Before the testimony begins the judge looks at the defendant’s counsel and asks him whether he wishes to state his defense. There is a different practice in this regard in different courts. Some insist that the defendant ought to tell at once what his side is about, others that the defendant should wait until the plaintiff is through all his evidence and has rested; then at the beginning of the defendant’s case the defendant’s lawyer opens and makes his introduction.
The difference between these two manners of proceeding is so essential that it may be explained. On the one hand the lawyer feels that he should not be compelled to give away what he is going to do, how he proposes to meet the attack, whether he will lie in ambush and snipe the plaintiff as he comes on or intrench behind a rampart and meet him with the full force of his battery of evidence. He may be planning to make a sudden sally after the plaintiff has shot his arrows and exhausted all his ammunition. The lawyer feels if he tells his plan of campaign he loses the advantage of generalship.
Suppose a simple case: The plaintiff is suing on a long account for a bill of goods which will take a long time to prove. The defendant has a receipt in full showing payment. On the theory that the defendant need not disclose his evidence in the opening, he may sit still with the receipt up his sleeve, let the plaintiff open and call his witness, the evidence may drag itself along with the usual motions and objections, and after the plaintiff rests the defendant opens to the jury.
“Gentlemen,” he says, “this is a simple case. The plaintiff claims he sold the goods and the defendant did not pay for them. I propose to show you that the plaintiff was not telling the truth. I made him prove to you that he sold every item in the bill because I wanted to show you how untruthful he is.

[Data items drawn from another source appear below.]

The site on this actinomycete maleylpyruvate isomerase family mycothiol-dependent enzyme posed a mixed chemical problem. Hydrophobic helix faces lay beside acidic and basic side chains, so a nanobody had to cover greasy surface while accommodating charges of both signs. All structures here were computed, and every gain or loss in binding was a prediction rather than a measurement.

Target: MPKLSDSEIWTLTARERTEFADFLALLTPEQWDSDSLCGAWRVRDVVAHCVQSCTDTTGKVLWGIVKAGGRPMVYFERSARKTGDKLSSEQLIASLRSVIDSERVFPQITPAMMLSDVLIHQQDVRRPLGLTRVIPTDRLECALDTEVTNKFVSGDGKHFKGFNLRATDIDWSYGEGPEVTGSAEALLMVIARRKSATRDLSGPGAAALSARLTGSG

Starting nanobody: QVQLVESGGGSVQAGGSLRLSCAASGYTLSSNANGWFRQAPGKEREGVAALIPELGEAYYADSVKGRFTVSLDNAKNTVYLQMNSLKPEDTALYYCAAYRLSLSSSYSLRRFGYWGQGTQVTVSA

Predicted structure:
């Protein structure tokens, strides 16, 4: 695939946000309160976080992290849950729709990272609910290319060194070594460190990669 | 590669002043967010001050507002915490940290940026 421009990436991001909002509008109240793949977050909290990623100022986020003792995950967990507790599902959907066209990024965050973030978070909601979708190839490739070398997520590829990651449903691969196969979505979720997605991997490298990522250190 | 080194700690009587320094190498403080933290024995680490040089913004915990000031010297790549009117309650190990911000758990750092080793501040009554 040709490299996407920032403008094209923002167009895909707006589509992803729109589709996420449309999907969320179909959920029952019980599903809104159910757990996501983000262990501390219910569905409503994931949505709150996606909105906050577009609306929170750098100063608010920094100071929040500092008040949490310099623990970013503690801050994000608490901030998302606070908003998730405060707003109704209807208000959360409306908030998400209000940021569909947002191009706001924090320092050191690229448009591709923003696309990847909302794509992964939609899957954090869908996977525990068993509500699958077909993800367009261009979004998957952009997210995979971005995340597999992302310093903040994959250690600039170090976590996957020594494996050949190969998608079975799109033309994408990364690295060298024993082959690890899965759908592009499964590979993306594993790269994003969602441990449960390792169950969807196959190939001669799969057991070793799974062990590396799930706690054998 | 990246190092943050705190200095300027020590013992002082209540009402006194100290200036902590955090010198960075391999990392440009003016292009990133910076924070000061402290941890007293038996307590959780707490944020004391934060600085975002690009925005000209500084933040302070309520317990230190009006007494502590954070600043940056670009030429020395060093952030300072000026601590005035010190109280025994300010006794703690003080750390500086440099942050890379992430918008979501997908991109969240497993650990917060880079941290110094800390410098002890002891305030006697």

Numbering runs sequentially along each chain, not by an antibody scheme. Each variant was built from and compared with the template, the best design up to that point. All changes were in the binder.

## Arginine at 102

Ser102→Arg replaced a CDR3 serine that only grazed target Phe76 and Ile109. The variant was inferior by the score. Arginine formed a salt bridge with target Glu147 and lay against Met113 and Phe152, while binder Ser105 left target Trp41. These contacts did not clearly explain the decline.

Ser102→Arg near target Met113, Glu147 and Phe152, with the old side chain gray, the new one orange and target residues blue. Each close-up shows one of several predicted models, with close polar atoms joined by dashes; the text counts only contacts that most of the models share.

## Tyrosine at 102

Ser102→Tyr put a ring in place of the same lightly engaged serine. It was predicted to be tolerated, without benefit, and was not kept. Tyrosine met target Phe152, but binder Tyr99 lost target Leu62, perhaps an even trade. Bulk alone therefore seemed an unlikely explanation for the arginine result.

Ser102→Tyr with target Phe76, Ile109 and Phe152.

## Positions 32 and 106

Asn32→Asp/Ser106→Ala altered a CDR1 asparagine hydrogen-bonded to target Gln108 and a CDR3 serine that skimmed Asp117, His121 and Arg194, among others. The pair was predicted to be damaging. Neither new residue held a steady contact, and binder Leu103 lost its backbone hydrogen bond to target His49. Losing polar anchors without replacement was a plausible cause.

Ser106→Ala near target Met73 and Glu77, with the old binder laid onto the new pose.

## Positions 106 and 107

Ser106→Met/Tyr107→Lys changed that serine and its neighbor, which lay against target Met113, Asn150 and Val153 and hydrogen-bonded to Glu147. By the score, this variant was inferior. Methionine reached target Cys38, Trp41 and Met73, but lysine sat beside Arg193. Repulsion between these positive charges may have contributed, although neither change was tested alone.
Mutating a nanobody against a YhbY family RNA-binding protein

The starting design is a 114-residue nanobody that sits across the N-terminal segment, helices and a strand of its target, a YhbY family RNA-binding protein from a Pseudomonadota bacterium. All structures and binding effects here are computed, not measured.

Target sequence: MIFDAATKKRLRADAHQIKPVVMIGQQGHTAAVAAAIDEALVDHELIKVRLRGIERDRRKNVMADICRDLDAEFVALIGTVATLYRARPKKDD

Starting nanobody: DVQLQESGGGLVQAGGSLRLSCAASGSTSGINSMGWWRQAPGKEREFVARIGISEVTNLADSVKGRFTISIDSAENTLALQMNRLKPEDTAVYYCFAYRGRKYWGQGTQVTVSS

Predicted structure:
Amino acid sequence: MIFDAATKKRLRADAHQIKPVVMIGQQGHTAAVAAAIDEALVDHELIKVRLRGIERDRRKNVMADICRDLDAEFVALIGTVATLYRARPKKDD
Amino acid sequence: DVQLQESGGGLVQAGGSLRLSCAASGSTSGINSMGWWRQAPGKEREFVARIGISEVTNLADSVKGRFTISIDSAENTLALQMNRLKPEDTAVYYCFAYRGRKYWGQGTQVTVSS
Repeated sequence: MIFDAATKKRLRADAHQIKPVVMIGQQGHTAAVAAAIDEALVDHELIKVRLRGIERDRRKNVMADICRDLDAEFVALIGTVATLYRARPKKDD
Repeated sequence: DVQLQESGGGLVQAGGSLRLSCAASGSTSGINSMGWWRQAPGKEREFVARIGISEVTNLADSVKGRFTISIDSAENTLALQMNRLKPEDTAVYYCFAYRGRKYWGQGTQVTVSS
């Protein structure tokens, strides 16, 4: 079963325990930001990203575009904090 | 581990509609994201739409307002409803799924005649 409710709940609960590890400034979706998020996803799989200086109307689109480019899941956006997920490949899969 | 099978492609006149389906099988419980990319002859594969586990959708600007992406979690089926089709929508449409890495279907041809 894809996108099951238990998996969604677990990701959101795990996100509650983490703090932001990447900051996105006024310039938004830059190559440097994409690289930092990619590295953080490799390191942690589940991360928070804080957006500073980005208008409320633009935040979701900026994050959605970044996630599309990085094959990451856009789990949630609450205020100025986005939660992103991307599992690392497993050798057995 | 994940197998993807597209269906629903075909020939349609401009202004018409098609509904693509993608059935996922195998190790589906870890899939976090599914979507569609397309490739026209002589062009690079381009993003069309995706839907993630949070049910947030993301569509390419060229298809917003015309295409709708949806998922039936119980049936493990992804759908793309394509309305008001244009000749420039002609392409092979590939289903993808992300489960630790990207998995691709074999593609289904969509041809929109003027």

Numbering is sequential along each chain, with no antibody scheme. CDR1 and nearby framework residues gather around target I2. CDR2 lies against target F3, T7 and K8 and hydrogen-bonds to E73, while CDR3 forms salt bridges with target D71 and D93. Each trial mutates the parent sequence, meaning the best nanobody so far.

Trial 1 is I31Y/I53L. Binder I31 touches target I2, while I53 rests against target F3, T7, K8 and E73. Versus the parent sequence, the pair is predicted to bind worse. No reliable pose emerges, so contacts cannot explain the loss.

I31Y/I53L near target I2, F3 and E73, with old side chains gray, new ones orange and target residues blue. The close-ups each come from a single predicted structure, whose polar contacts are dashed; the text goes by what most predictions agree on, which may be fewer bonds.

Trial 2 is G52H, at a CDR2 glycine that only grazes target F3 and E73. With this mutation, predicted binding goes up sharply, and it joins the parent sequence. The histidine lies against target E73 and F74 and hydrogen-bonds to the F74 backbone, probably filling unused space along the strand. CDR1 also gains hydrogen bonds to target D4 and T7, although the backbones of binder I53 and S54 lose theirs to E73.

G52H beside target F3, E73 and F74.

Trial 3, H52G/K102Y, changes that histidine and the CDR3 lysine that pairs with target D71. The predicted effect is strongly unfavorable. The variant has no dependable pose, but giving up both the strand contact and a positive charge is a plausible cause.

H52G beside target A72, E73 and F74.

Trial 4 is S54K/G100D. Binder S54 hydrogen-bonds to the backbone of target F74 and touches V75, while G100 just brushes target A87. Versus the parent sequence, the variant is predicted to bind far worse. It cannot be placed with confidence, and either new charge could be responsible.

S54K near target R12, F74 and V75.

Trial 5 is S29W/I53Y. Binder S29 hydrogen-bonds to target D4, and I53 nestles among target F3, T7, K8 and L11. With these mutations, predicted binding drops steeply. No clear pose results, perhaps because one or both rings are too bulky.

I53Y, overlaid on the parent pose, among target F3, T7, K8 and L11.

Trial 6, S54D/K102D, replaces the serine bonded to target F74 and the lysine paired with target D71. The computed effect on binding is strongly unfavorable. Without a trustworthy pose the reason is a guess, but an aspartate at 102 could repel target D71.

My client, the defendant, not only paid for the goods but I can show the receipt in full signed by the plaintiff.”
To the layman this is absurd. The defendant should have shown the receipt in the first place and all the waste time of the trial would have been saved. “No,” says the technical lawyer, “if I had disclosed my evidence before, the plaintiff would have framed his evidence to meet the situation.” The modern view is otherwise. In France, for instance, no paper can be offered in evidence on a trial unless it has been shown to the attorney for the other side beforehand and everyone has had a chance to examine it. Indeed, this exhibition of original documents is conducted in so open and honest a fashion that it is customary to send all the original papers to the other side without even taking a receipt or retaining a copy and in the whole history of the French bar the loss of such a paper has never been known.